Credit Suisse on Thursday said it plans to halve the emissions intensity of investments across its investment funds by the end of the decade, and would increase its focus on high-emitting companies.
In a “Climate Action Plan” released on Thursday, Credit Suisse said its 2030 target translated into an annual reduction in emissions intensity of 6 per cent a year compared to a 2019 baseline, without using carbon credits to offset emissions.
Emissions intensity, for an asset manager, refers to emissions per dollar of assets held.

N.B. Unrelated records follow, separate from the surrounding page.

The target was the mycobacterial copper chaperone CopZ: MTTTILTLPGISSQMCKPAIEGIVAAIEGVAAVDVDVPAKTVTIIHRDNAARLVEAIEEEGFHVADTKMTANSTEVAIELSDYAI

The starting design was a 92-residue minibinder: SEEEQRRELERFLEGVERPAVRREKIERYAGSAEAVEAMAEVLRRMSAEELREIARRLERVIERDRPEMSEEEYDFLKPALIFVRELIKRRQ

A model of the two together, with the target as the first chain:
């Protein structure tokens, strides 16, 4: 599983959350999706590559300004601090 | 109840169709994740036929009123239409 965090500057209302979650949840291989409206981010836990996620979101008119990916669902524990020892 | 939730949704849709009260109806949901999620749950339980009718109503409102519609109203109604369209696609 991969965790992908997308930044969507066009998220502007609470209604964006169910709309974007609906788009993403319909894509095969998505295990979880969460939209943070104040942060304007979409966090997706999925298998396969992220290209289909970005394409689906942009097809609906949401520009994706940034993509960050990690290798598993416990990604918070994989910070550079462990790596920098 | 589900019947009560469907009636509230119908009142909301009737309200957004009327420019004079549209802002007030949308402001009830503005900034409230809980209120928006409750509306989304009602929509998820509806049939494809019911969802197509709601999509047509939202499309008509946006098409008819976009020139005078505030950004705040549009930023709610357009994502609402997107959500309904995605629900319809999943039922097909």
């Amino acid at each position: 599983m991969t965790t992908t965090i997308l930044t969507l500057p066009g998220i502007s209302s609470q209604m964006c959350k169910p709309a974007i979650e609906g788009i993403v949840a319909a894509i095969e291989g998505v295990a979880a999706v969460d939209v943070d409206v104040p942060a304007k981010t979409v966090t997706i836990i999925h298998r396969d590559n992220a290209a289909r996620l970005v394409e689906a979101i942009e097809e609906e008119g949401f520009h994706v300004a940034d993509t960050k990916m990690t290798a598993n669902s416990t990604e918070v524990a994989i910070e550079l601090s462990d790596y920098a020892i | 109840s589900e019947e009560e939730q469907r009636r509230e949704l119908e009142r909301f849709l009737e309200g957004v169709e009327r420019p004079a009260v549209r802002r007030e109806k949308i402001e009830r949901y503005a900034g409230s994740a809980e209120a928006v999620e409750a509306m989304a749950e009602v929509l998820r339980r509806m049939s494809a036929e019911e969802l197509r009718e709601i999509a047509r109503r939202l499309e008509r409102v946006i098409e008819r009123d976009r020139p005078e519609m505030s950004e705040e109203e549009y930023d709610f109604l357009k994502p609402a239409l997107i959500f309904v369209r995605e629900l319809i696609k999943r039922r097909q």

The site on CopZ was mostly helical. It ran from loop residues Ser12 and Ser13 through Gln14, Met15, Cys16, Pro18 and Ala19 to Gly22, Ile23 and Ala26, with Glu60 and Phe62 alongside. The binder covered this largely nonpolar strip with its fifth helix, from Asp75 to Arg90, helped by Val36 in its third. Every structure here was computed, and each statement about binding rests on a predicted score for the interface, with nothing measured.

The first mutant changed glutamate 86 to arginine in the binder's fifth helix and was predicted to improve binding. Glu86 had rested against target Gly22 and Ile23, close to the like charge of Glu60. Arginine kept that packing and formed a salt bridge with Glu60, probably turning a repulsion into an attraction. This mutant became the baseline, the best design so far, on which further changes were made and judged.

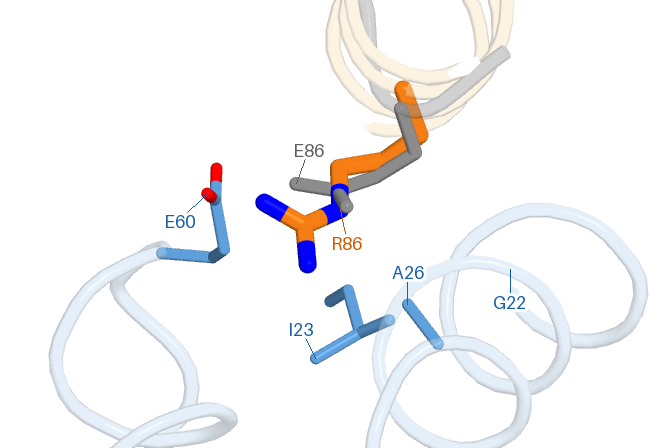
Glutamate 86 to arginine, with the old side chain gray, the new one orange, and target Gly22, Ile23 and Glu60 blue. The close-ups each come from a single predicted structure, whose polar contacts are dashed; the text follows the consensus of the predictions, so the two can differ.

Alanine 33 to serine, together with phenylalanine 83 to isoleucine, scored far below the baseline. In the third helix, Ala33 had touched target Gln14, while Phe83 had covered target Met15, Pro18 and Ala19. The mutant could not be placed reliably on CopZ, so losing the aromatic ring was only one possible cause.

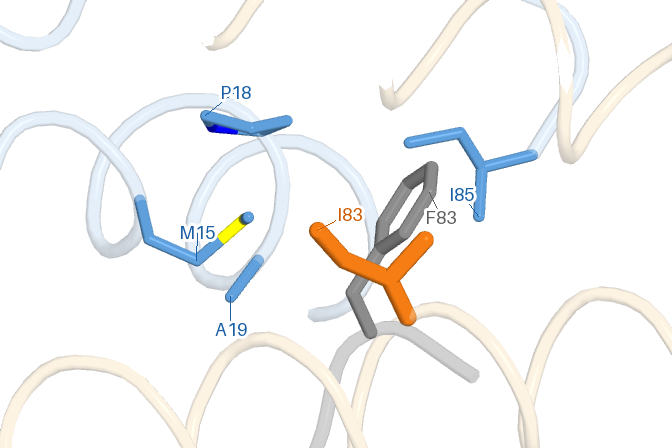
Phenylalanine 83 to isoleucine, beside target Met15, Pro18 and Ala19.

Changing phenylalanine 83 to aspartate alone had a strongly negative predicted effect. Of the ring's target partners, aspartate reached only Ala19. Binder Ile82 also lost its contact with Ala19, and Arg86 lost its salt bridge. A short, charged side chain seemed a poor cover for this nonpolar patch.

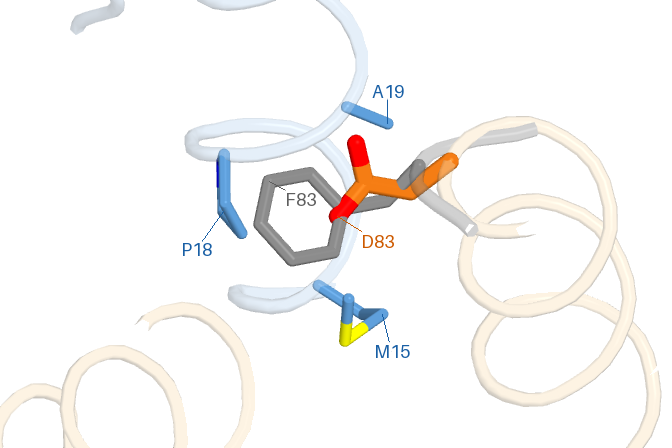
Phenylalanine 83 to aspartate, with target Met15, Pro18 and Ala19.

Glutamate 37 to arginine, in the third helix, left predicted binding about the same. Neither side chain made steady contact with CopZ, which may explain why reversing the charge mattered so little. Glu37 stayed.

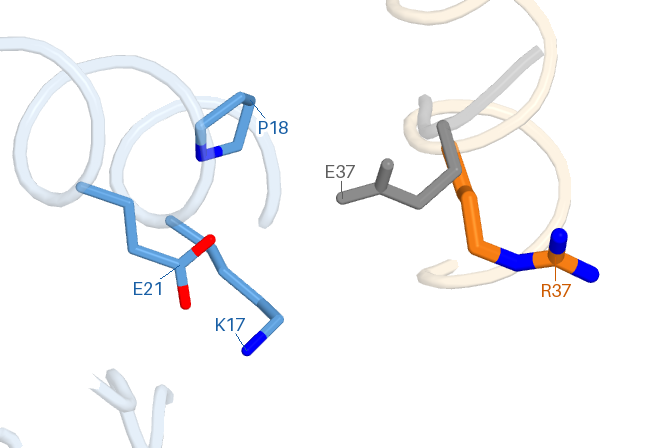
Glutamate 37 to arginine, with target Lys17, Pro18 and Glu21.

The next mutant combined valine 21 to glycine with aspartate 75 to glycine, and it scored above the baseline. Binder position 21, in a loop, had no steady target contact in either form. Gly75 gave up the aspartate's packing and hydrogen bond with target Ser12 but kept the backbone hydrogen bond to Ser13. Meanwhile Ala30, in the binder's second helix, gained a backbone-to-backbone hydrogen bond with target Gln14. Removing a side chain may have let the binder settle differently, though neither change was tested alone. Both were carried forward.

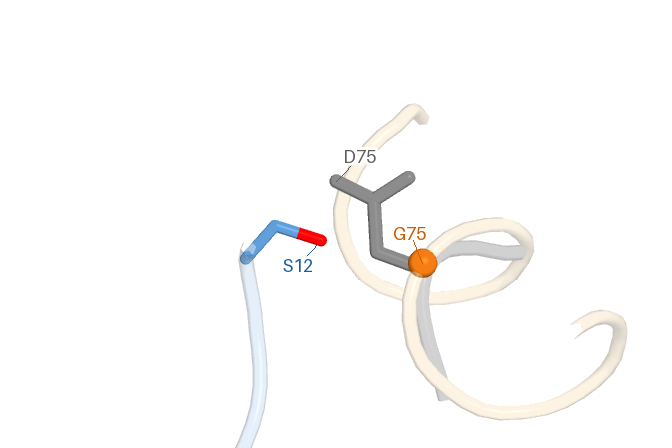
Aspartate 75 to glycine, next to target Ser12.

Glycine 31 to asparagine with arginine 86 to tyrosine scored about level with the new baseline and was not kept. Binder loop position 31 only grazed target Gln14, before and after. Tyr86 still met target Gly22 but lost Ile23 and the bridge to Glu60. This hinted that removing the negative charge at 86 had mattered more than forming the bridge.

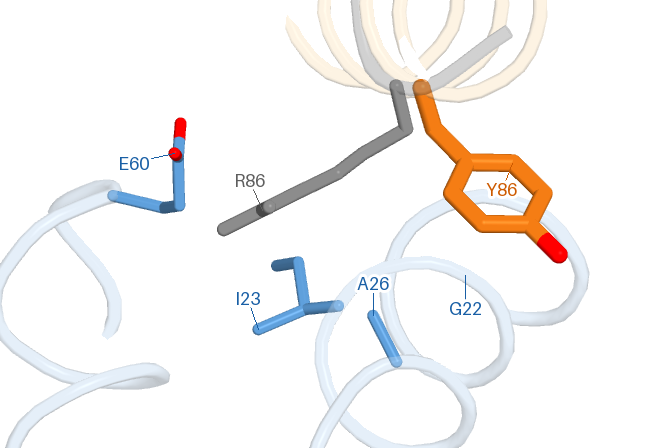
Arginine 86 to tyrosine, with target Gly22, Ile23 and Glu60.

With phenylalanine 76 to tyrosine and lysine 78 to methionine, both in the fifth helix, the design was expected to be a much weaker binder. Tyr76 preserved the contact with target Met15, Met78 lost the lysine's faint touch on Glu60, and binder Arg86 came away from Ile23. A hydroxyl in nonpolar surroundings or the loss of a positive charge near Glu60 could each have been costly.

Use of such a metric has faced criticism from some campaigners for being less rigorous than a target focused on “absolute” emissions reductions.
The 2030 target covers listed equities and corporate bonds, but does not include sovereign debt, cash, derivatives and private equity, Credit Suisse said, although it planned to increase the asset classes covered over time.
Assets covered by the target would initially total 224 billion Swiss francs ($237.14 billion), the company said, with 285 billion Swiss francs in assets in its investment funds currently not included in the target.
“Our clients have a growing appetite and expectation of us, and we are committed to incorporating greater environmental and social considerations into the decision-making process in our pursuit of net zero,” said Steven Bates, Head of Sustainability Analysis and Solutions, Wealth Management.
Going forward, Credit Suisse said it would assess the climate plans of 150-300 high-emitting companies, and focus talks on those in which it holds assets that have yet to set clear goals or a credible plan.
If they do not move quickly enough, Credit Suisse said it could vote against the board at company annual meetings or exclude the company from portfolios.
On thermal coal mining or coal-fired power generation, Credit Suisse said it would tighten the revenue threshold for exclusion from its portfolios from the current 20 per cent to 15 per cent by 2025 and 5 per cent by 2030.
It would also exclude companies making more than 5 per cent of revenues from Arctic oil and gas, or more than 10 per cent of revenues from oil sands, effective April 1, 2023.